A vehicle-mounted electronic device housing (10),
The casing of the in-vehicle electronic device is arranged so that there is an upper and lower side, and at least one vent hole (50) is provided on the upper surface of the casing of the in-vehicle electronic device,
The upper surface includes at least one heat radiating member (20) formed so as to cover at least a part of the vent hole when viewed from above,
The heat dissipation member is
A collar portion (30) extending obliquely from the upper surface upward to the vent hole;
Groove formation formed so that a groove (201) is provided between the edge of the collar and the collar upper surface edge (32), which is the edge of the upper surface, among the edges of the collar. Part (40).
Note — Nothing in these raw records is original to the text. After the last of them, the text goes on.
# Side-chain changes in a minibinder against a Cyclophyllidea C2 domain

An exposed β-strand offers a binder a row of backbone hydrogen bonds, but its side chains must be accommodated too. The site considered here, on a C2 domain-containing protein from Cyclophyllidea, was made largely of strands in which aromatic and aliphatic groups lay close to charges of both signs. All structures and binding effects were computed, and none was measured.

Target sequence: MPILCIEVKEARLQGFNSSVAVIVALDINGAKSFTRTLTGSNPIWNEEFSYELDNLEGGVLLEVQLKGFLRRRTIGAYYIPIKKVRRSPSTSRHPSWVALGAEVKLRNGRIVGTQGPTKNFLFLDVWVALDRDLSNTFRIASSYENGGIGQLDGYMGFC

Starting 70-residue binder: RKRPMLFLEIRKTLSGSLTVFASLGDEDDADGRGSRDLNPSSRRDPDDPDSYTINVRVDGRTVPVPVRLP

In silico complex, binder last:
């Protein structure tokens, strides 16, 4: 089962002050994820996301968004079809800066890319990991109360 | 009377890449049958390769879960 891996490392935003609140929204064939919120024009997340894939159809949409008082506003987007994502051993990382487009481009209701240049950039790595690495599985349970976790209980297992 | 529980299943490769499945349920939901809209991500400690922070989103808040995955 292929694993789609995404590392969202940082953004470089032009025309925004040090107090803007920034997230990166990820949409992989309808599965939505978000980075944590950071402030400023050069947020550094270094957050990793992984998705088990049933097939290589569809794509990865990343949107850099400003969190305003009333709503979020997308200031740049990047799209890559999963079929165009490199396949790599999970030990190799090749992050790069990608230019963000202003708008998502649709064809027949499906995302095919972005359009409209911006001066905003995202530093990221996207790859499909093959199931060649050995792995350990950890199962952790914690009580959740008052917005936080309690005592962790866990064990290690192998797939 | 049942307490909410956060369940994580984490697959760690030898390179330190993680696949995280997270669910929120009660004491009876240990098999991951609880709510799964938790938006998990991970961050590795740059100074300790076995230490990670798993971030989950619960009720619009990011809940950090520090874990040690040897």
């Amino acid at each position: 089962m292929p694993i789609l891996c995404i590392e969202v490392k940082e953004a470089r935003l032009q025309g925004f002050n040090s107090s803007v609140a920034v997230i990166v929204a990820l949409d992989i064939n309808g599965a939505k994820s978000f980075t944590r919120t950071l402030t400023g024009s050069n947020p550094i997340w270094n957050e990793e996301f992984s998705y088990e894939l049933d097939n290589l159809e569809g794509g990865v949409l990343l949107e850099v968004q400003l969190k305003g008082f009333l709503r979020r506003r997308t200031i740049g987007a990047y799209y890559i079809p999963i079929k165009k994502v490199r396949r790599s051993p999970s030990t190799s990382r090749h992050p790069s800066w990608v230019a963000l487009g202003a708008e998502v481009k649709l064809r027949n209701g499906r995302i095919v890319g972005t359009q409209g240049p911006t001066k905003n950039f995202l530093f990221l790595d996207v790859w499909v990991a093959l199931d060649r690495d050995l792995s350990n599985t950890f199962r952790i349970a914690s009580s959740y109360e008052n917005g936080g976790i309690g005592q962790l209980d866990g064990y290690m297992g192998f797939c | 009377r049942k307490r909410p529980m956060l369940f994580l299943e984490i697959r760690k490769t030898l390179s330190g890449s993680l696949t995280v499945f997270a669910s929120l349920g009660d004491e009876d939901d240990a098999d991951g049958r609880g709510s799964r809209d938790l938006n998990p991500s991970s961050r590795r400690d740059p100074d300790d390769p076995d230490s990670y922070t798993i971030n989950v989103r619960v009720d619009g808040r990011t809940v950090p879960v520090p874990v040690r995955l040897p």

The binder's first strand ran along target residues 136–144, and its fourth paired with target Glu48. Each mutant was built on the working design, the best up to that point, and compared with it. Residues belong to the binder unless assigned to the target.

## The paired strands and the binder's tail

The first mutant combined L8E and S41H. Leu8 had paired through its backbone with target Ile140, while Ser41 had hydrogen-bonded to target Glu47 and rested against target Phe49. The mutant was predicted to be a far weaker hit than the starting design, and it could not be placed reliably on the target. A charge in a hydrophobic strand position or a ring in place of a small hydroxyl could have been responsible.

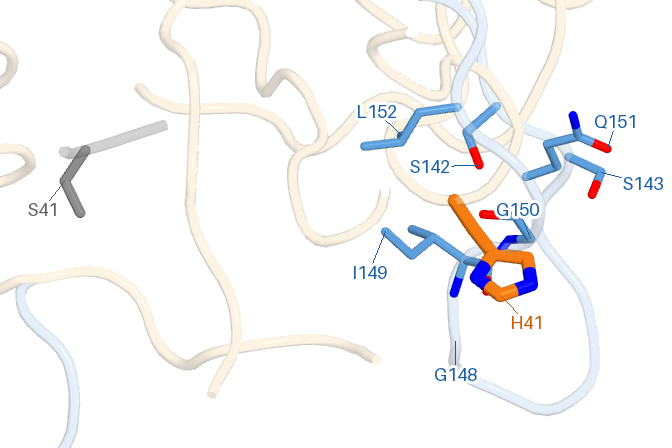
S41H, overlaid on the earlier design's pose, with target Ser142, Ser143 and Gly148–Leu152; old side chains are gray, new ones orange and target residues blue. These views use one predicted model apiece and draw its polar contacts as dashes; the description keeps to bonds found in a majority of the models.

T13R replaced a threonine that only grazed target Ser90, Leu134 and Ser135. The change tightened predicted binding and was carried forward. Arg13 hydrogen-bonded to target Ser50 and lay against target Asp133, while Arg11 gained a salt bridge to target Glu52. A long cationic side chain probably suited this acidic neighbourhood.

Car electronics housing. It is the housing | casing of the vehicle-mounted electronic device of Claim 1, Comprising:
The heat dissipating member is configured to extend along the vent hole,
The flange is formed to extend in the longitudinal direction, which is the direction in which the heat dissipation member extends,
The groove forming portion is formed so as to extend in the longitudinal direction, and is between the edge of the upper surface of the collar and the groove, and is one end from the other end in the longitudinal direction to the other end. An in-vehicle electronic device casing formed so as to provide a groove inclined toward the surface. It is the housing | casing of the vehicle-mounted electronic device of Claim 2, Comprising:
The groove forming portion is formed such that, of the end portions in the longitudinal direction, the height from the upper surface at one end portion is higher than the height from the upper surface at the other end portion. . It is the housing | casing of the vehicle-mounted electronic device as described in any one of Claims 1-3,
The casing (30d) is a case of an in-vehicle electronic device in which an upper end (31d) which is an upper end of the end of the flange is formed horizontally. It is the housing | casing of the vehicle-mounted electronic device as described in any one of Claims 1-3,
The casing (30e) is a case of an in-vehicle electronic device in which an upper end (31e) that is an upper end of the end of the flange is formed downward.